Attention ! La présentation de l’enregistrement de Wenzinger pourrait nous faire croire que le rôle titre est tenu par le magnifique Wunderlich, mais il n’en est rien.

Il faudrait également ajouter l’enregistrement de Jeanette Sorrell (avec reconstitution de la scène finale de bacchanale !), malheureusement, en anglais.
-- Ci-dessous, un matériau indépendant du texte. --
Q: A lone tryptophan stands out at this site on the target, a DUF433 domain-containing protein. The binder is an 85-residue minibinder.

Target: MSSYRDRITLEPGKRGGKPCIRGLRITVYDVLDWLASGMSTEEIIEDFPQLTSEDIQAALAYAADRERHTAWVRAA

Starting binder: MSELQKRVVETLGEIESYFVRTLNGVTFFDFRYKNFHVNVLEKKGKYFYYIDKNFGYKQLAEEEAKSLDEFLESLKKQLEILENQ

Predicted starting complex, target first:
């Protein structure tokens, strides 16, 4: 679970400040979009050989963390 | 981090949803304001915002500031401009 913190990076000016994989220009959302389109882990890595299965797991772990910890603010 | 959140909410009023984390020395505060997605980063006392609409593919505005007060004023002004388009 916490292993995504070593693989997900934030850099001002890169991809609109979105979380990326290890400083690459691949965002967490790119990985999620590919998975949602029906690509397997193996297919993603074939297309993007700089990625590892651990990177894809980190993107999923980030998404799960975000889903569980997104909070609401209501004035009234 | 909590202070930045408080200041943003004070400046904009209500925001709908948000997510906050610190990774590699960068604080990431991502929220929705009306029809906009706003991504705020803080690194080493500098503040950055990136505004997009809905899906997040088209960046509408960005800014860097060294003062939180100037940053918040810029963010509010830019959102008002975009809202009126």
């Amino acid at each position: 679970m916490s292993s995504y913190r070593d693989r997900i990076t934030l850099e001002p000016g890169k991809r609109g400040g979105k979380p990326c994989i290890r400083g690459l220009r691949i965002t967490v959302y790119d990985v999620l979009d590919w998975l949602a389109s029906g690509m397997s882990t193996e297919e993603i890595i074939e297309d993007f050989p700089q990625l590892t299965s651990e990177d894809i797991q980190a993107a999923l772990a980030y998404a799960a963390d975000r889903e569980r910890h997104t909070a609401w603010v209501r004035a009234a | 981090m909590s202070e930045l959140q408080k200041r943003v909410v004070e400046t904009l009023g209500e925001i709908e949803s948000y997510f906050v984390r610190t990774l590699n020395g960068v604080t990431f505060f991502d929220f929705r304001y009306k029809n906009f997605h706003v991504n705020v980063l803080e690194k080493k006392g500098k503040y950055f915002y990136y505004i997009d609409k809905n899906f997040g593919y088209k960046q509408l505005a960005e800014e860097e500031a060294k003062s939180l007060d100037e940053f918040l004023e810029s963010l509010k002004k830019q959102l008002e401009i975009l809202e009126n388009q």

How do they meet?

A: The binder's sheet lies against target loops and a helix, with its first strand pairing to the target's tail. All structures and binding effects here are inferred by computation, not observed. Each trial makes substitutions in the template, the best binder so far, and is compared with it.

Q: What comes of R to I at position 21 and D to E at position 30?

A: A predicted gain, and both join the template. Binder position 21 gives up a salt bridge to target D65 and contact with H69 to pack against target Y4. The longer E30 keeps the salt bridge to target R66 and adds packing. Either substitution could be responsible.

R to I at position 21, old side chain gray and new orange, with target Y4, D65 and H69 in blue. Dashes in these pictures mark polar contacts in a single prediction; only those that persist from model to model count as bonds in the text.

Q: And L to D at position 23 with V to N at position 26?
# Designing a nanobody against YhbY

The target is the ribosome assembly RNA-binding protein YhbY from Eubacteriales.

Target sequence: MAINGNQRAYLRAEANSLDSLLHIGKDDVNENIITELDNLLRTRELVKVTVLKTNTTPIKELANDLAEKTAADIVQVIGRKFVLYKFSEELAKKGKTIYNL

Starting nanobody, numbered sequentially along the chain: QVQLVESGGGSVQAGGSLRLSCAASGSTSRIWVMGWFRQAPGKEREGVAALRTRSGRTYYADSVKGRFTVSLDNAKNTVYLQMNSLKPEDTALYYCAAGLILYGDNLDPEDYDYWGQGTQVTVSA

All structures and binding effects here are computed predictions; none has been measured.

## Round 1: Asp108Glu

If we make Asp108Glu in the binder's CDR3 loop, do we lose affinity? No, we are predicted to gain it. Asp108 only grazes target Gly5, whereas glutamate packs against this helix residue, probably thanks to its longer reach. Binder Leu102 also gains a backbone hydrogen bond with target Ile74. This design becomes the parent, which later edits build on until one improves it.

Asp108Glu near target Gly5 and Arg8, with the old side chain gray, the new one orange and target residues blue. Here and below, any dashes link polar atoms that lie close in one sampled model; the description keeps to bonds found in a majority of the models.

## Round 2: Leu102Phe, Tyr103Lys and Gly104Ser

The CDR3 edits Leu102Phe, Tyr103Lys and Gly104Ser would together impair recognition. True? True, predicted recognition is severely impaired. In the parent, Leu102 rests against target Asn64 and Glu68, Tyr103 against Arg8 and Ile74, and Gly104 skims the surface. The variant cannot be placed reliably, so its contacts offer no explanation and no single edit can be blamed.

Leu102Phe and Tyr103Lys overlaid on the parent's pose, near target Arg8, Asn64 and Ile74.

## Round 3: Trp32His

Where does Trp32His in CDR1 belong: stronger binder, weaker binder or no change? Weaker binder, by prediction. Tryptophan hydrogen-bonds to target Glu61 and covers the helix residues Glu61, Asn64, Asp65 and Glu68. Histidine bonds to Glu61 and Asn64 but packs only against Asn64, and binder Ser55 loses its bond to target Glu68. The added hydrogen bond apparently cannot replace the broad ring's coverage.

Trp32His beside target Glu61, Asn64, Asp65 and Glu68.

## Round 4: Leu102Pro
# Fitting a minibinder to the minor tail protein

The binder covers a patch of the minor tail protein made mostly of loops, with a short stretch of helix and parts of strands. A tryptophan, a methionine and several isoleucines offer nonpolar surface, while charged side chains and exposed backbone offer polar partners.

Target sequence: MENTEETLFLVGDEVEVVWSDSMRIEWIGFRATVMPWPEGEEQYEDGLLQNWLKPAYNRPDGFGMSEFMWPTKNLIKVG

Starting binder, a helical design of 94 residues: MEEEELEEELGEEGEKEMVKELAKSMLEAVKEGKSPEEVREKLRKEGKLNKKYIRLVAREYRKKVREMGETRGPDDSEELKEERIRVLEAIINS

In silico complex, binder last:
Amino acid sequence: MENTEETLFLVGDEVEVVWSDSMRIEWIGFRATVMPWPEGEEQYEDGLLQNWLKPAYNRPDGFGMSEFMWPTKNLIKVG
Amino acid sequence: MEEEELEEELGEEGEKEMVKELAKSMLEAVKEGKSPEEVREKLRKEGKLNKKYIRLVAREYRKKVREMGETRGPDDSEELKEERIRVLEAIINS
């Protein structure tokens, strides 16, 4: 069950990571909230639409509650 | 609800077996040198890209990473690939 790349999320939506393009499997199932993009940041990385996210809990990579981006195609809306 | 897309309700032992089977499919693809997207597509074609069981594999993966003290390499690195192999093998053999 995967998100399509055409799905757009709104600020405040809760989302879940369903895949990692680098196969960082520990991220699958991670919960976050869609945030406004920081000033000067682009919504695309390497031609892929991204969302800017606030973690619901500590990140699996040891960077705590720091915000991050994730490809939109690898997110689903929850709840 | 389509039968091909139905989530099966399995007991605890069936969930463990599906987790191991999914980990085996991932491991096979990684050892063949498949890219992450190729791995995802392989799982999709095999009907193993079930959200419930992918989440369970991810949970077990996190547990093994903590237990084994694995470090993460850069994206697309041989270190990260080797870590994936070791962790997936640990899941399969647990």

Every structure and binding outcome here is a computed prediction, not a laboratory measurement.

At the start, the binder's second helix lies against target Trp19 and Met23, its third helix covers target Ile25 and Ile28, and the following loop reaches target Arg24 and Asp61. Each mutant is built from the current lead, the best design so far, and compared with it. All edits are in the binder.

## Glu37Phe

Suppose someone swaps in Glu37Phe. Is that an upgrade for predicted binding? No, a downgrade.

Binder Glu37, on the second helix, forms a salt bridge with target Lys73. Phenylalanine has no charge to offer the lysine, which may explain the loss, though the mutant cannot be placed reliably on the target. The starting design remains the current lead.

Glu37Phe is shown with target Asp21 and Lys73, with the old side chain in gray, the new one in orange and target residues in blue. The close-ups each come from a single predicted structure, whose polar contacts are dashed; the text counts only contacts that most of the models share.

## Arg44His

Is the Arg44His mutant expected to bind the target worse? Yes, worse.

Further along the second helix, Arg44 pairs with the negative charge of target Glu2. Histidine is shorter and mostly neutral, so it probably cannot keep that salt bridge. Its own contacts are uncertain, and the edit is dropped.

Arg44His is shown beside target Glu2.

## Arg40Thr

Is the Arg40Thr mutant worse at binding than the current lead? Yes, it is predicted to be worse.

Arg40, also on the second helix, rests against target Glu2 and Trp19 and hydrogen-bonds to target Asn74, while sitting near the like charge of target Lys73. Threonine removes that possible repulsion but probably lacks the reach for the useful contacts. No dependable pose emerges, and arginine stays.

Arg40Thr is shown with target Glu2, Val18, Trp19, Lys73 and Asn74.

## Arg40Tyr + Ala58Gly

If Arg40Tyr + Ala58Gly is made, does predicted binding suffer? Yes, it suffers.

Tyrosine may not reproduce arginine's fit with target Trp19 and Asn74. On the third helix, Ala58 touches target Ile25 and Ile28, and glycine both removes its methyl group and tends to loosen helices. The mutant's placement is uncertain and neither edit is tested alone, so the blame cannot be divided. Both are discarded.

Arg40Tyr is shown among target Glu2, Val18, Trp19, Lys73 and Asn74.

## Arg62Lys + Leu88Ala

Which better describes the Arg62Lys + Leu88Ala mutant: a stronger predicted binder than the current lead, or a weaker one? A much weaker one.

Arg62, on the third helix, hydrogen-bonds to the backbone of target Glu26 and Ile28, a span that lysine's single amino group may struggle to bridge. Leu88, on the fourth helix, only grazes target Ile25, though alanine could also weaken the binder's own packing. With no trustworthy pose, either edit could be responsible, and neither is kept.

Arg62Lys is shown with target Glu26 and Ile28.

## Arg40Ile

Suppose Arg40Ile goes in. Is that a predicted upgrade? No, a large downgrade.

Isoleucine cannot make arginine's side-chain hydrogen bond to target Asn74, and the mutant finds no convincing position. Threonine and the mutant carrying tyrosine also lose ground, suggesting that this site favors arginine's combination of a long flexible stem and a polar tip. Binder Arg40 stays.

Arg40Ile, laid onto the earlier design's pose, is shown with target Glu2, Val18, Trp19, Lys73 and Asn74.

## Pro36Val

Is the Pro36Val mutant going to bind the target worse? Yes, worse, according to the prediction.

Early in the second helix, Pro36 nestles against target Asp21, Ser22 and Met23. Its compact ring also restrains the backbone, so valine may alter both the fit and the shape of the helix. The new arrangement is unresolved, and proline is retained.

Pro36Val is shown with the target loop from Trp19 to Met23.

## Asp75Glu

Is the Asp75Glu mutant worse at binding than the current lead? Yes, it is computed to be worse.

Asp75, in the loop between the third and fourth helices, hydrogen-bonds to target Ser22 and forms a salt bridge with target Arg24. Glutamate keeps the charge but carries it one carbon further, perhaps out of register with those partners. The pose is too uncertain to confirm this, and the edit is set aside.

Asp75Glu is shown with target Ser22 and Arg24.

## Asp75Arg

Jusqu’à la parution de l’enregistrement d’Alessandrini, il était difficile de départager les différentes versions de cet opéra. Les plus réussies (Jacobs, Garrido, la Venexiana, Haïm) péchaient par un excès d’emphase et surchargeaient de lyrisme et de sonorités raffinées une oeuvre qui tient plus du madrigal que du grand opéra. On regrettait les deux ratés de Vartolo, alors qu’on lui doit un Retour d’Ulysse et un Couronnement de Poppée d’une rare justesse, des enregistrements de référence. Et l’on se tournait, finalement, faute de mieux, vers Harnoncourt.

Alessandrini a, ici, trouvé précisément les sonorités, la légèreté, le rythme justes de cette oeuvre charnière dans l’histoire de la musique. Même si nous ne possédons pas la documentation nécessaire pour retrouver exactement la manière dont avait été interprété cette oeuvre lors de sa création, la musique possède sa vérité propre, et Alessandrini l’a merveilleusement appréhendé. En outre, ses chanteurs sont les plus beaux de la discographie, distillant un remarquable, naturel et vivant recitar cantando, et Furio Zanasi nous rappelle parfois Nigel Rogers ou Eric Tappy.

Nous ne saurions toutefois pas passer sous silence deux enregistrements, celui de Jürgen Jürgens avec Nigel Rogers et le premier enregistrement de Corboz avec Erix Tappy dans le rôle d’Orphée. S’ils sont dépassés stylistiquement, s’ils appartiennent aux premières générations de « baroqueux » et pèchent par certaines inadéquations (choeurs trop fournis, mélanges d’instruments anciens et modernes), ils contiennent des pages infiniment précieuses, d’une beauté à couper le souffle, grâce en particulier à leurs Orfeo, Eric Tappy et Jürgen Jürgens. Ces deux chanteurs, se laissant porter littéralement par la musique, ont trouvé le ton juste et ne peuvent se faire oublier. Ces deux enregistrements sont parfois difficiles à trouver.

En DVD, nous continuons de préférer l’Orfeo dirigé par Savallamazon pour la très belle réalisation scénique et l’atmosphère très chaleureuse qui s’en dégage.